Focusing on the macrophage based on MHCII status, we separated macrophages into MHCIIhigh and MHCIIlow clusters (Fig. 6Cii). Given that macrophages in the mouse brains exhibited distinct transcriptional states depending on their ontogeny and tissue environment, we further divided macrophages into four subclusters (Fig. 6Ciii and D). The monocyte-derived macrophage (MDM) subcluster was characterized by their monocyte origins and recruitment (Ccr2, Fxyd5, Lgals3, Vim), whereas the BAM subcluster universally expresses Pf4. Based on recently reported gene markers differentially expressed in MHCIIlow versus MHCIIhigh BAMs (Mrc1, CD163, Gas6 versus H2-Aa, Klra2), we identified a MHCIIhigh BAM subcluster and two MHCIIlow BAM subclusters which differed by the expression of signature genes specific for meningeal MHCIIlow BAMs (Folr2), SD-BAMs (P2rx7), and CP-BAMs (Lilra5) [10]. Interestingly, the MHCIIhigh BAM subcluster showed enriched expression of Ccrl2, Ccl3, Ccl4, and ll1b, indicating an increased migration ability and inflammation (Fig. 6D).

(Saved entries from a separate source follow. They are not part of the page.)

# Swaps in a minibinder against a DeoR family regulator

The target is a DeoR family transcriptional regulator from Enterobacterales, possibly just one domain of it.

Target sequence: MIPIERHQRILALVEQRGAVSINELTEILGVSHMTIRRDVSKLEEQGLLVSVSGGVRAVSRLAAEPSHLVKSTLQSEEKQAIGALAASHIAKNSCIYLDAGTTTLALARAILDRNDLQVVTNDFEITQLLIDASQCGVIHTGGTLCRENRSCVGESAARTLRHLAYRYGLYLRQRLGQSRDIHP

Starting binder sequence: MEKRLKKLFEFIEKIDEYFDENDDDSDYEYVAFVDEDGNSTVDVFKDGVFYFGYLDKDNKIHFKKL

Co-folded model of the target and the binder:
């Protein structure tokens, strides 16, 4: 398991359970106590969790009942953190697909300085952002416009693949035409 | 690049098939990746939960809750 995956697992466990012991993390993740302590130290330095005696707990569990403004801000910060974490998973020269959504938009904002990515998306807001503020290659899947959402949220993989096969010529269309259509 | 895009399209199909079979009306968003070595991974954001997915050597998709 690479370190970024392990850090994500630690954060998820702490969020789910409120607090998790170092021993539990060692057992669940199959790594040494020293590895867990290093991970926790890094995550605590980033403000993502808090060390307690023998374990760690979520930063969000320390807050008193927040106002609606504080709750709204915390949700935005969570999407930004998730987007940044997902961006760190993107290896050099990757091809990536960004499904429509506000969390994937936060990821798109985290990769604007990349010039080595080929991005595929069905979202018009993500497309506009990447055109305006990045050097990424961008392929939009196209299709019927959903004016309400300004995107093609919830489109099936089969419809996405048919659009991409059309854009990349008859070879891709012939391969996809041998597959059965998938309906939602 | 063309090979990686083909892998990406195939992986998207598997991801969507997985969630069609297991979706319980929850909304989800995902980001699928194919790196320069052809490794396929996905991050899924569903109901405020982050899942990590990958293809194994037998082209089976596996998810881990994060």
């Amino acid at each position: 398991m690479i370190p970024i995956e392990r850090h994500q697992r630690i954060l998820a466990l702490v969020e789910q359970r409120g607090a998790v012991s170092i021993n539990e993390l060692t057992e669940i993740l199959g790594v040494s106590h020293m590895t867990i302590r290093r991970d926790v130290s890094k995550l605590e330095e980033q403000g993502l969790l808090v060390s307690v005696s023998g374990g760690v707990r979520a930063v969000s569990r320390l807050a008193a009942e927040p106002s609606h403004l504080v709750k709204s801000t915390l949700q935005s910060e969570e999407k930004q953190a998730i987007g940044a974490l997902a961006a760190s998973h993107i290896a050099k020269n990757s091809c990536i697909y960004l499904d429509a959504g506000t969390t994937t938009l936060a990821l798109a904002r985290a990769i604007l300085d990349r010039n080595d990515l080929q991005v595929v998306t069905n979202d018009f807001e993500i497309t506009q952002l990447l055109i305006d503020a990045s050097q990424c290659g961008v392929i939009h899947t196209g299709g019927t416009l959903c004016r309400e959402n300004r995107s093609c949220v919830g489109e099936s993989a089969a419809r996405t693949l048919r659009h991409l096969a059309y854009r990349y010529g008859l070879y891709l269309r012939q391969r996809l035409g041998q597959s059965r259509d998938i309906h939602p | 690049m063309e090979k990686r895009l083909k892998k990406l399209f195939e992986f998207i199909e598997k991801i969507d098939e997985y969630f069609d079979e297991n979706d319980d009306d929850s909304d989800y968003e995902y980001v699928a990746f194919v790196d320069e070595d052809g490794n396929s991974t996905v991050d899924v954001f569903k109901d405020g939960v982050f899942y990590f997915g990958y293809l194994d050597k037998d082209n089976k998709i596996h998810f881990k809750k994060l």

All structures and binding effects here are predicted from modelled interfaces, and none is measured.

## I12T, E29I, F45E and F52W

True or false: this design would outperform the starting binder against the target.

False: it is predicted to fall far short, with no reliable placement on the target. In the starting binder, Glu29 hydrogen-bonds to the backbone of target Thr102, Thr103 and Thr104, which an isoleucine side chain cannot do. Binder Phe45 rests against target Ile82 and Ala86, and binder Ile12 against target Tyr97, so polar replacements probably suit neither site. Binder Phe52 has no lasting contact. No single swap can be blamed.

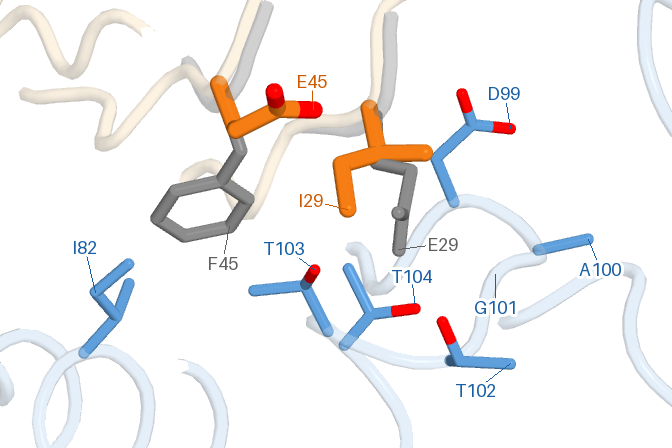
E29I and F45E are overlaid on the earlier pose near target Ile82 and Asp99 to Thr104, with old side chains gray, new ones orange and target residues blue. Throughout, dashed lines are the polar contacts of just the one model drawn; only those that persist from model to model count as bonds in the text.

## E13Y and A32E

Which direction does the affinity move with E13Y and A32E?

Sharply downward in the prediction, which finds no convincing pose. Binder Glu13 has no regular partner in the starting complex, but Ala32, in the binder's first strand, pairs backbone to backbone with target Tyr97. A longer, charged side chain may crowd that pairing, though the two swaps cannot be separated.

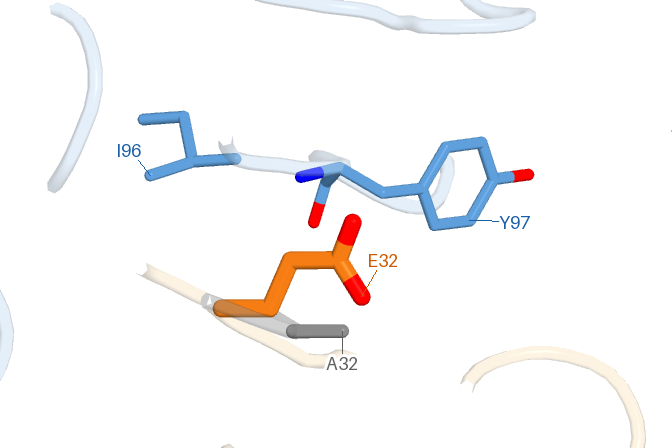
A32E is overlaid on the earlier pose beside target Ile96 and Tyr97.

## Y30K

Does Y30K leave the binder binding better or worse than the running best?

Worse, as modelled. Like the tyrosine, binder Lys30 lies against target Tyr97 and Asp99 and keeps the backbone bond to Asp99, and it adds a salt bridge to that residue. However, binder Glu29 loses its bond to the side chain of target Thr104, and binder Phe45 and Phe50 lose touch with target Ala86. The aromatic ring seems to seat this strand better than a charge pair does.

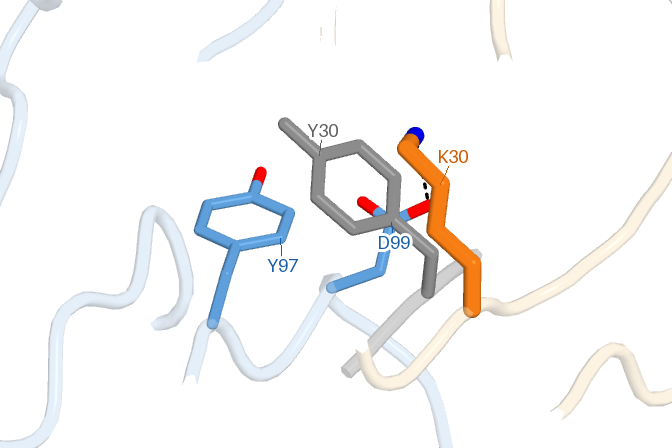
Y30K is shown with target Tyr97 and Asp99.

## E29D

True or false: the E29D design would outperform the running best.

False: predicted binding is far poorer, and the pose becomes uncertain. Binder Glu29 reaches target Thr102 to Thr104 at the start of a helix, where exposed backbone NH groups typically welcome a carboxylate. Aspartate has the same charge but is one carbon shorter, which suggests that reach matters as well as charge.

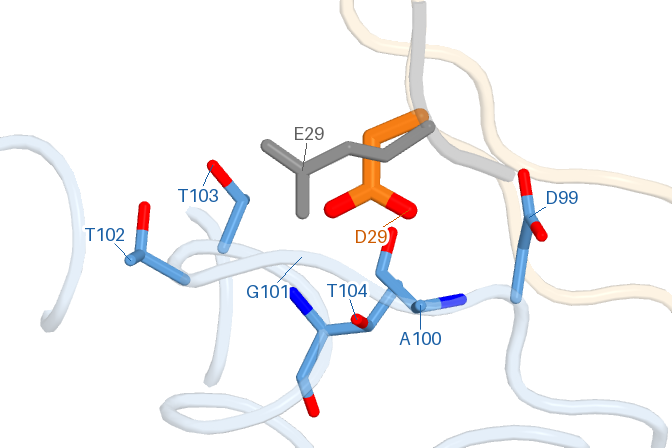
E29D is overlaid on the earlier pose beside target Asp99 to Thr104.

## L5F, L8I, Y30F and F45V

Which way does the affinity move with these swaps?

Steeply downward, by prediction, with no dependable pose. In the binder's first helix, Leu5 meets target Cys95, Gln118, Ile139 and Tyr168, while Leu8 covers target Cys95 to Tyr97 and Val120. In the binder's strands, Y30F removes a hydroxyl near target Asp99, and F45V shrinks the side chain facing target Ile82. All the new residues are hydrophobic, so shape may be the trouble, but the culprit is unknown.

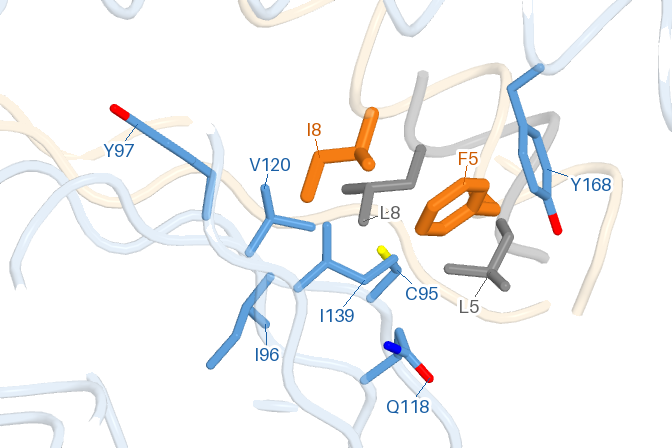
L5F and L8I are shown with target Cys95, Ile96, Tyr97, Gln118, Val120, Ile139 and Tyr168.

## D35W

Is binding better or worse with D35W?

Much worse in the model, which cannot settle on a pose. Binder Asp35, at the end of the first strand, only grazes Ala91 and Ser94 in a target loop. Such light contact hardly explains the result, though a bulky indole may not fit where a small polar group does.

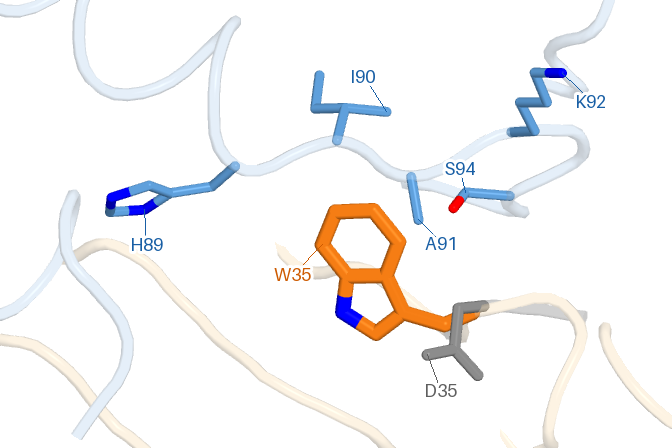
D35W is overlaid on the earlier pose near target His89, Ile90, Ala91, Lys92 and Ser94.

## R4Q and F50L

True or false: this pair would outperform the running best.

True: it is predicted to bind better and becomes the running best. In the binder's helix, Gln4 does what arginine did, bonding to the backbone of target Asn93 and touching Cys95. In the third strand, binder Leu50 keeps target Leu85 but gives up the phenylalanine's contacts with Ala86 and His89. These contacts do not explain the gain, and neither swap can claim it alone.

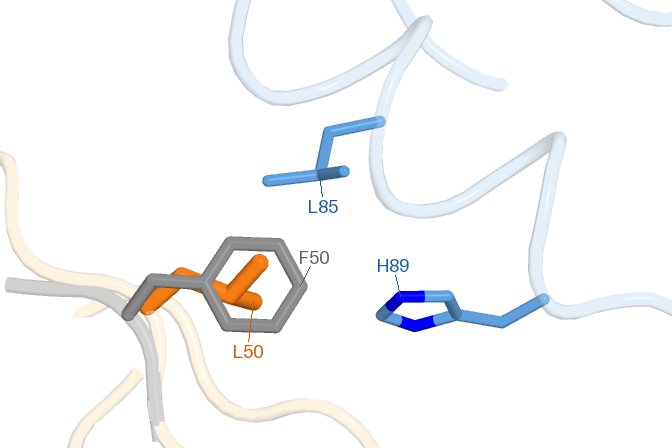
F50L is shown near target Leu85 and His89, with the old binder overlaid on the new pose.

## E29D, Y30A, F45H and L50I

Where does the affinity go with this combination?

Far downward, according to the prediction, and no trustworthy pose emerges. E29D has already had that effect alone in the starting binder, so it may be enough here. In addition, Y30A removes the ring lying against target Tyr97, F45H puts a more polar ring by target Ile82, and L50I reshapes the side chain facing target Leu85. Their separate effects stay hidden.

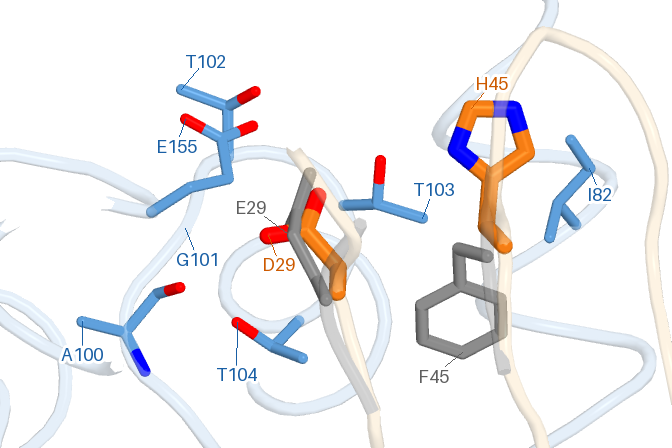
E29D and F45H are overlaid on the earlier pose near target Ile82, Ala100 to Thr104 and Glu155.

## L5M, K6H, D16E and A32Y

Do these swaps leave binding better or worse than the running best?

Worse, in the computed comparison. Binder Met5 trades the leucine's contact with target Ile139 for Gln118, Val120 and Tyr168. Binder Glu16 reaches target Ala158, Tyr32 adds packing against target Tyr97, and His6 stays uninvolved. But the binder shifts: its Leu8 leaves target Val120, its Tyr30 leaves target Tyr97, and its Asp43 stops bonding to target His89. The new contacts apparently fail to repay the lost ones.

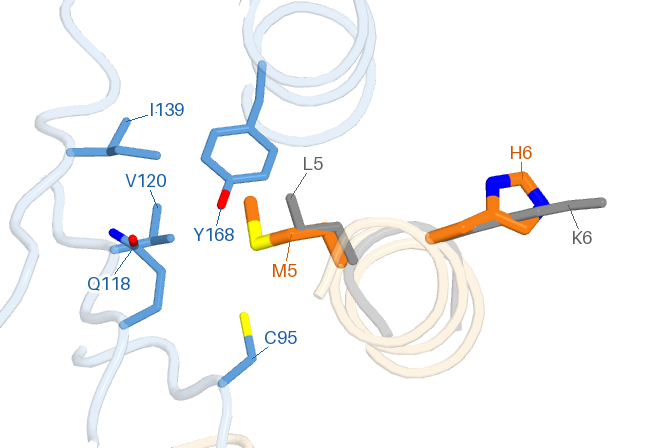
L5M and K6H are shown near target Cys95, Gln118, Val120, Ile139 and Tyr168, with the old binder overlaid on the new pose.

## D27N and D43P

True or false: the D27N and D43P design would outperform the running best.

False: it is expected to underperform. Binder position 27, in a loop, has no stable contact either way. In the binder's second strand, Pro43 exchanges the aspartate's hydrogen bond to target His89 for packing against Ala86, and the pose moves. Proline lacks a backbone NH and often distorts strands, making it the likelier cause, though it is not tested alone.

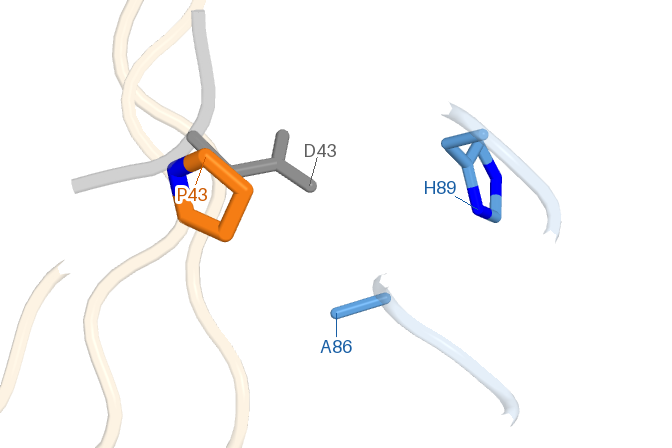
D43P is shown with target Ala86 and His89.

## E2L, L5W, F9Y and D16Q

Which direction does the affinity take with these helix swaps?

Significantly upregulated DE genes (adjusted P < 0.01, log2(FC) > 0.25, present in at least 50% of the cells) in the MDMs within the aCD49d Ab-treated versus isotype-treated aged TBI groups were associated with macrophage activation/polarization including the T cell–interacting activating receptor on myeloid cells 1 (Tram1), late endosomal/lysosomal adaptor MAPK and MTOR activator 1 (Lamtor1), the receptor for activated protein C kinase 1 (Rack1), and eukaryotic elongation factor 1A1 (eEF1A1). These genes are associated with cytokine production (Supp Fig. S11Ai and iii). Top DE genes in the MHCIIlow BAM_2 cluster in aCD49d Ab-treated versus isotype-treated aged TBI groups included Cd86, and BAM signature genes Pla2g7, Ninj1, and Clec4n encoding platelet-activating factor acetylhydrolase, ninjurin 1, and C-type lectin domain family 4, respectively, with enriched pathways including negative regulation of activated T cell proliferation (Supp Fig. S11Aii and iii). We did not identify any significant DE genes in the MHCIIlow BAM_1 cluster between aCD49d Ab-treated and isotype-treated aged TBI groups, and significant DE genes in the MHCIIhigh BAM between aCD49d Ab-treated versus isotype-treated aged TBI groups overlapped with those in the MDM cluster (data not shown). On the other hand, comparing aCD49d Ab treated versus isotype-treated young TBI groups within the four clusters, all DE genes were without significance. When performing trajectory inference, these cells were ordered along a line for inferring developmental chronologies from MDM to either BAM groups (Fig. 6E) with the most predictive genes clustering into modules and depicted in a heatmap (Supp Fig. S12).